Abstract:Large language models (LLMs) have shown remarkable progress in automated code generation. Yet, incorporating LLM-based code generation into real-life software projects poses challenges, as the generated code may contain errors in API usage, class, data structure, or missing project-specific information. As much of this project-specific context cannot fit into the prompts of LLMs, we must find ways to allow the model to explore the project-level code context. To this end, this paper puts forward a novel approach, termed ProCoder, which iteratively refines the project-level code context for precise code generation, guided by the compiler feedback. In particular, ProCoder first leverages compiler techniques to identify a mismatch between the generated code and the project's context.

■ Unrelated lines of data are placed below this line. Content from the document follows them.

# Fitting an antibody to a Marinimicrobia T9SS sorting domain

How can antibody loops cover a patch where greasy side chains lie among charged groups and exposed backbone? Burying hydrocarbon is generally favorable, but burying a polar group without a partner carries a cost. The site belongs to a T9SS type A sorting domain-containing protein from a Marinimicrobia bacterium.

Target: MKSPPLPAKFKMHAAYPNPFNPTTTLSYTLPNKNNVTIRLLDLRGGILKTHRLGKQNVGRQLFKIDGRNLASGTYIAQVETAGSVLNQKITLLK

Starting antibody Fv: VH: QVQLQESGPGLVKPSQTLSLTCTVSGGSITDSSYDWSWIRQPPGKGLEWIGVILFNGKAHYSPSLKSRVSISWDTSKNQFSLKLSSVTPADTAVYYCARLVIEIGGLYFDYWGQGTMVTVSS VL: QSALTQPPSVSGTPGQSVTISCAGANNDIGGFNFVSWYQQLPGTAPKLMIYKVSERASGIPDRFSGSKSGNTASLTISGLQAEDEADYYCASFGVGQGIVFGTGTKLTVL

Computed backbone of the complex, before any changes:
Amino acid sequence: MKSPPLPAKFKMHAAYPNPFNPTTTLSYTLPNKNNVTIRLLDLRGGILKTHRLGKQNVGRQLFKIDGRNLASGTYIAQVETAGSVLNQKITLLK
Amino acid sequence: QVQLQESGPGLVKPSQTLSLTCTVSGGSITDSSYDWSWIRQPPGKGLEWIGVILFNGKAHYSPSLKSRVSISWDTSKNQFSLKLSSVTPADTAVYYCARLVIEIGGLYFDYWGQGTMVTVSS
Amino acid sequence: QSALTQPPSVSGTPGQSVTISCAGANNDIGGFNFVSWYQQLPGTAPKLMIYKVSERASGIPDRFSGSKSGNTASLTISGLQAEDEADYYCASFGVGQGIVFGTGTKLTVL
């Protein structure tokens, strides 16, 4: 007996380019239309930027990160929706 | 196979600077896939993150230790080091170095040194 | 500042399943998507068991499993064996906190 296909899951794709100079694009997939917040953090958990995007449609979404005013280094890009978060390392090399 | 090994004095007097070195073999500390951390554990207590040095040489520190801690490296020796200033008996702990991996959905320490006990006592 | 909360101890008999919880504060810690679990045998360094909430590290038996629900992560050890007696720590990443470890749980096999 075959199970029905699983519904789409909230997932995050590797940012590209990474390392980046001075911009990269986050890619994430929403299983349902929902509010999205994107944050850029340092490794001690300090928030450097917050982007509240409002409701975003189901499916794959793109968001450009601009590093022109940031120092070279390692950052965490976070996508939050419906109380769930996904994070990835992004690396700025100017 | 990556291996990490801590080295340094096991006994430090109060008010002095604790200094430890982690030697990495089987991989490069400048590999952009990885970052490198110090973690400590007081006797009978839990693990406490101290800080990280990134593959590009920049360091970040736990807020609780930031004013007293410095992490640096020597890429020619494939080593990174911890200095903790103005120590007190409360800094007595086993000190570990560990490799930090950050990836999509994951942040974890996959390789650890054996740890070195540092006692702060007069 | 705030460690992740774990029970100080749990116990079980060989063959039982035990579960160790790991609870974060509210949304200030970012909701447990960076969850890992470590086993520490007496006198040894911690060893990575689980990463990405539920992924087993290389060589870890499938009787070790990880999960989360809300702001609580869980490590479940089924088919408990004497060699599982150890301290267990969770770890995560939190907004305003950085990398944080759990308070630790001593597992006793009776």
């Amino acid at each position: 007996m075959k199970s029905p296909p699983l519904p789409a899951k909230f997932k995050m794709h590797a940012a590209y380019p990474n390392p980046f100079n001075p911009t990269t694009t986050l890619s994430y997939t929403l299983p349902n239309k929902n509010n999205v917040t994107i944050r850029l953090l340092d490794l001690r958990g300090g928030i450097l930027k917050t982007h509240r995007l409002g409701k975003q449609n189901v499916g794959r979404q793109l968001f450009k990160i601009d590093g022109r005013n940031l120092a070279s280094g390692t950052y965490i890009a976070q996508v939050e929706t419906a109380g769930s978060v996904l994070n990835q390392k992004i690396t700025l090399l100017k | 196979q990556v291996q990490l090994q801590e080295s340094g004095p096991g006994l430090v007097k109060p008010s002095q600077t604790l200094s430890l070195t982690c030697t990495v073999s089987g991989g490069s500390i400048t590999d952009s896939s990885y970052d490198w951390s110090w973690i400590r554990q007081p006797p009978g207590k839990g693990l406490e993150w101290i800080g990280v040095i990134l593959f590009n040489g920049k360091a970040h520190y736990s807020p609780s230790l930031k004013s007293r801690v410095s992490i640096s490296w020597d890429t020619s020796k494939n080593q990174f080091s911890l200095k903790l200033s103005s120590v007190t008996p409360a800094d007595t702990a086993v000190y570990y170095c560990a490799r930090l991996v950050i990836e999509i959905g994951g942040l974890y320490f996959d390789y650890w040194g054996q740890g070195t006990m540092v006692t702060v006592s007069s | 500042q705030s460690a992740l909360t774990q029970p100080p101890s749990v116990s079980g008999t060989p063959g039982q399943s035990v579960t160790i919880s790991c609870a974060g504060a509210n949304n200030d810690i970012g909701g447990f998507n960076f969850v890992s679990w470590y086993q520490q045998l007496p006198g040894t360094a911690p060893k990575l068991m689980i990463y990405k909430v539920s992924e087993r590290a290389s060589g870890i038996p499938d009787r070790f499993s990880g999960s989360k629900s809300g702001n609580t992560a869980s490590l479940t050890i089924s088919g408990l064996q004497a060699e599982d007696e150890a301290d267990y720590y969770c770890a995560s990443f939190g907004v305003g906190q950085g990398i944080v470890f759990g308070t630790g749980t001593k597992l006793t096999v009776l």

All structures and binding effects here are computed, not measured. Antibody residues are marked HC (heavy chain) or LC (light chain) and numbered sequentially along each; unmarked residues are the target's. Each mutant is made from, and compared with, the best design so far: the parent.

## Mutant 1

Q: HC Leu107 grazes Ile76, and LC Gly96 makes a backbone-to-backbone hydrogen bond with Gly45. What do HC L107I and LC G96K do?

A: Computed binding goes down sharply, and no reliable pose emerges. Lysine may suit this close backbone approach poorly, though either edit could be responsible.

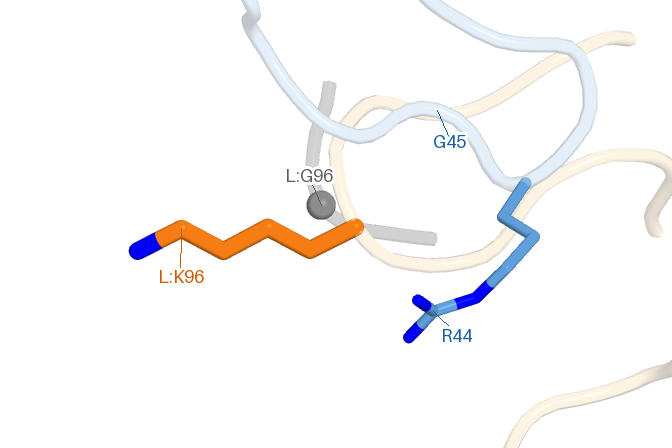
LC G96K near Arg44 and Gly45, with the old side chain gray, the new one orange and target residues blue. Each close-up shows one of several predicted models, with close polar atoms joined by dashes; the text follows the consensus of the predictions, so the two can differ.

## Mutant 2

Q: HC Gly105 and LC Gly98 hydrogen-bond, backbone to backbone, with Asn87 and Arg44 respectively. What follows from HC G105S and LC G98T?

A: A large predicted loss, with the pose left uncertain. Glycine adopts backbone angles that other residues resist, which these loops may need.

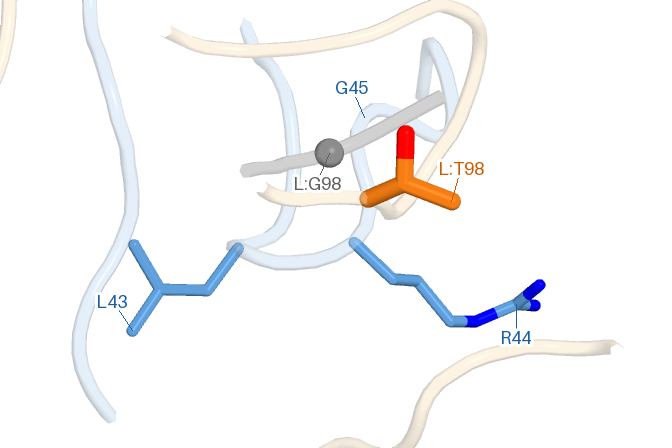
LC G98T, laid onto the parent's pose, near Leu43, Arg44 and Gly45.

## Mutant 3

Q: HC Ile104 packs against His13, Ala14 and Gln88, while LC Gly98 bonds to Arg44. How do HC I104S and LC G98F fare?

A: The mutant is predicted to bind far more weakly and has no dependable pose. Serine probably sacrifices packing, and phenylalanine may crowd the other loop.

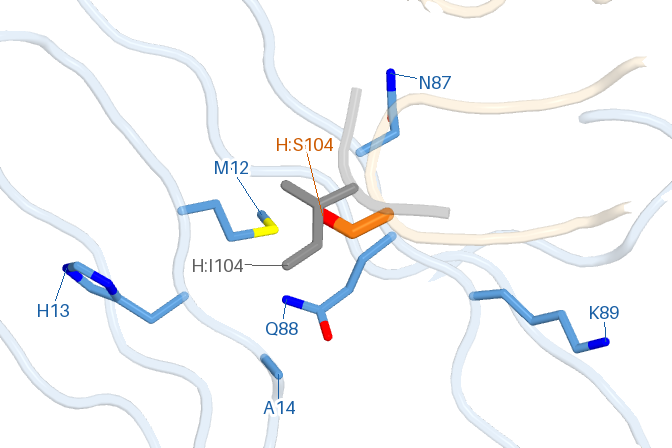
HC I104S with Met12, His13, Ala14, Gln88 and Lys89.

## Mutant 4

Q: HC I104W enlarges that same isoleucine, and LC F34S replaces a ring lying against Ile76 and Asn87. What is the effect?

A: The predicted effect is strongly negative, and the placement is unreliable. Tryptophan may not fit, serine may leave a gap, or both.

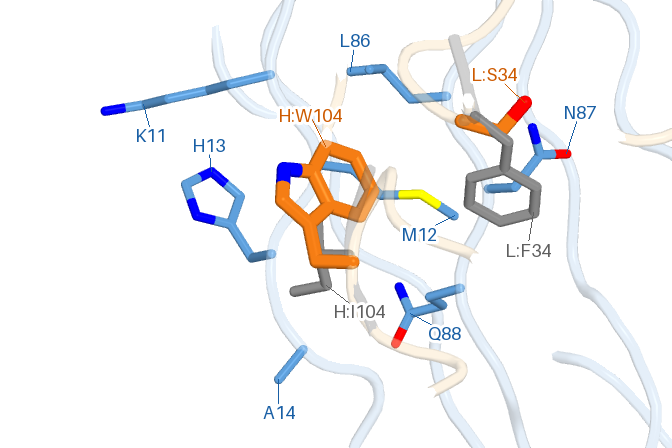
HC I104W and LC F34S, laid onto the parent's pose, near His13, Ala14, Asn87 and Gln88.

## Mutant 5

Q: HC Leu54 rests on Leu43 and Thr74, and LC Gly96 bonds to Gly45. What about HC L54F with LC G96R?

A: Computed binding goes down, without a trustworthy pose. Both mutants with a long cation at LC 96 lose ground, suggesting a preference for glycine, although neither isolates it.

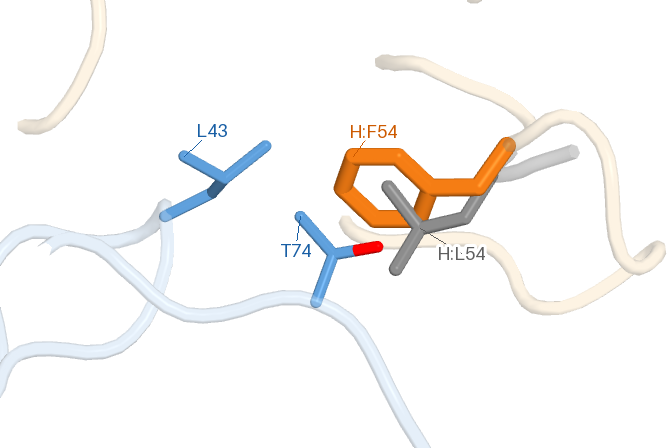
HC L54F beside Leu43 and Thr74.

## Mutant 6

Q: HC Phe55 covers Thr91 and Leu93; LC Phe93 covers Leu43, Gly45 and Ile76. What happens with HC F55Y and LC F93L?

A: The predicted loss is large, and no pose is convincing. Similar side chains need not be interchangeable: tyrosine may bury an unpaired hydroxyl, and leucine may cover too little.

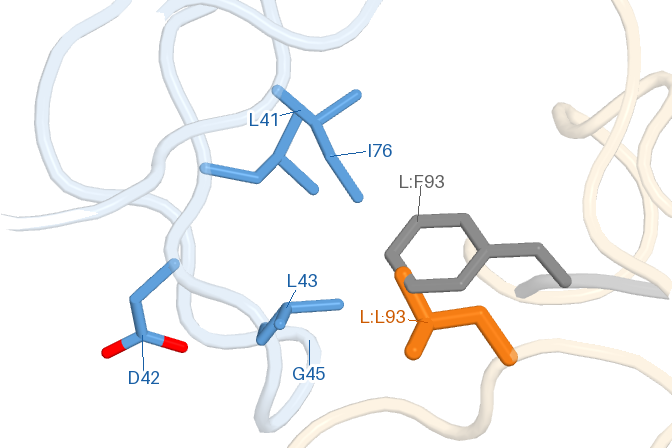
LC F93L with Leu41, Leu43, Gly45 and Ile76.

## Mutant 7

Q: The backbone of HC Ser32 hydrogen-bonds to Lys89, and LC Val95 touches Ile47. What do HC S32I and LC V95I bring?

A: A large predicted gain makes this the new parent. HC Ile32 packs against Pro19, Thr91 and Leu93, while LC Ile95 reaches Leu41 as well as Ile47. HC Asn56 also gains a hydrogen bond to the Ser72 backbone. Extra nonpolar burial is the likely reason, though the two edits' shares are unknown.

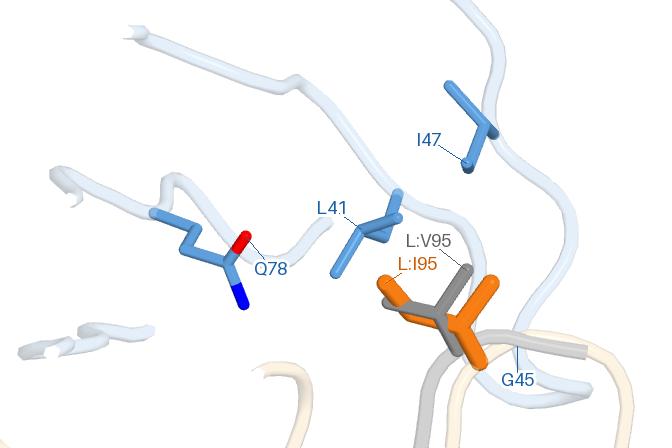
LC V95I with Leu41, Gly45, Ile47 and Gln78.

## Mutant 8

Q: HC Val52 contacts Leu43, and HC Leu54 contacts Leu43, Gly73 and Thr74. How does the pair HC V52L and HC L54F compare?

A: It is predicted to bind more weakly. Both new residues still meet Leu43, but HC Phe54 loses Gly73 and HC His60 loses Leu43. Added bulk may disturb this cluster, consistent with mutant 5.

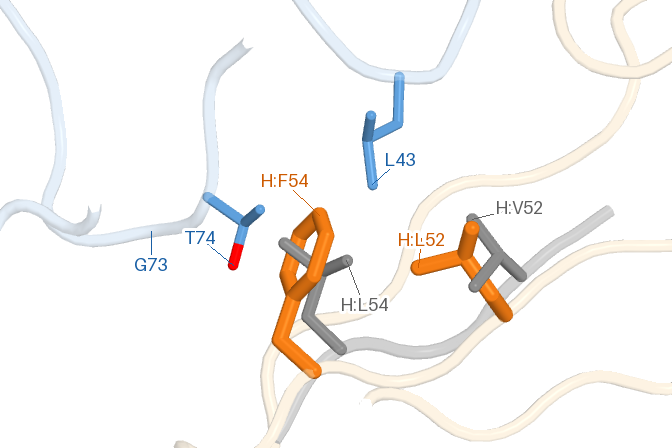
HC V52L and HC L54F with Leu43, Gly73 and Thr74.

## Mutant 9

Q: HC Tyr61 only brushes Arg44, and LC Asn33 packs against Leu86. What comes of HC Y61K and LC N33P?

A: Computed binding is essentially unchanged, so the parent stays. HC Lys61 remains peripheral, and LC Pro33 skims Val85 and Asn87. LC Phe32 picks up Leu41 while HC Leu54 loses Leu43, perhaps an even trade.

It then iteratively aligns and fixes the identified errors using information extracted from the code repository. We integrate ProCoder with two representative LLMs, i.e., GPT-3.5-Turbo and Code Llama (13B), and apply it to Python code generation. Experimental results show that ProCoder significantly improves the vanilla LLMs by over 80% in generating code dependent on project context, and consistently outperforms the existing retrieval-based code generation baselines.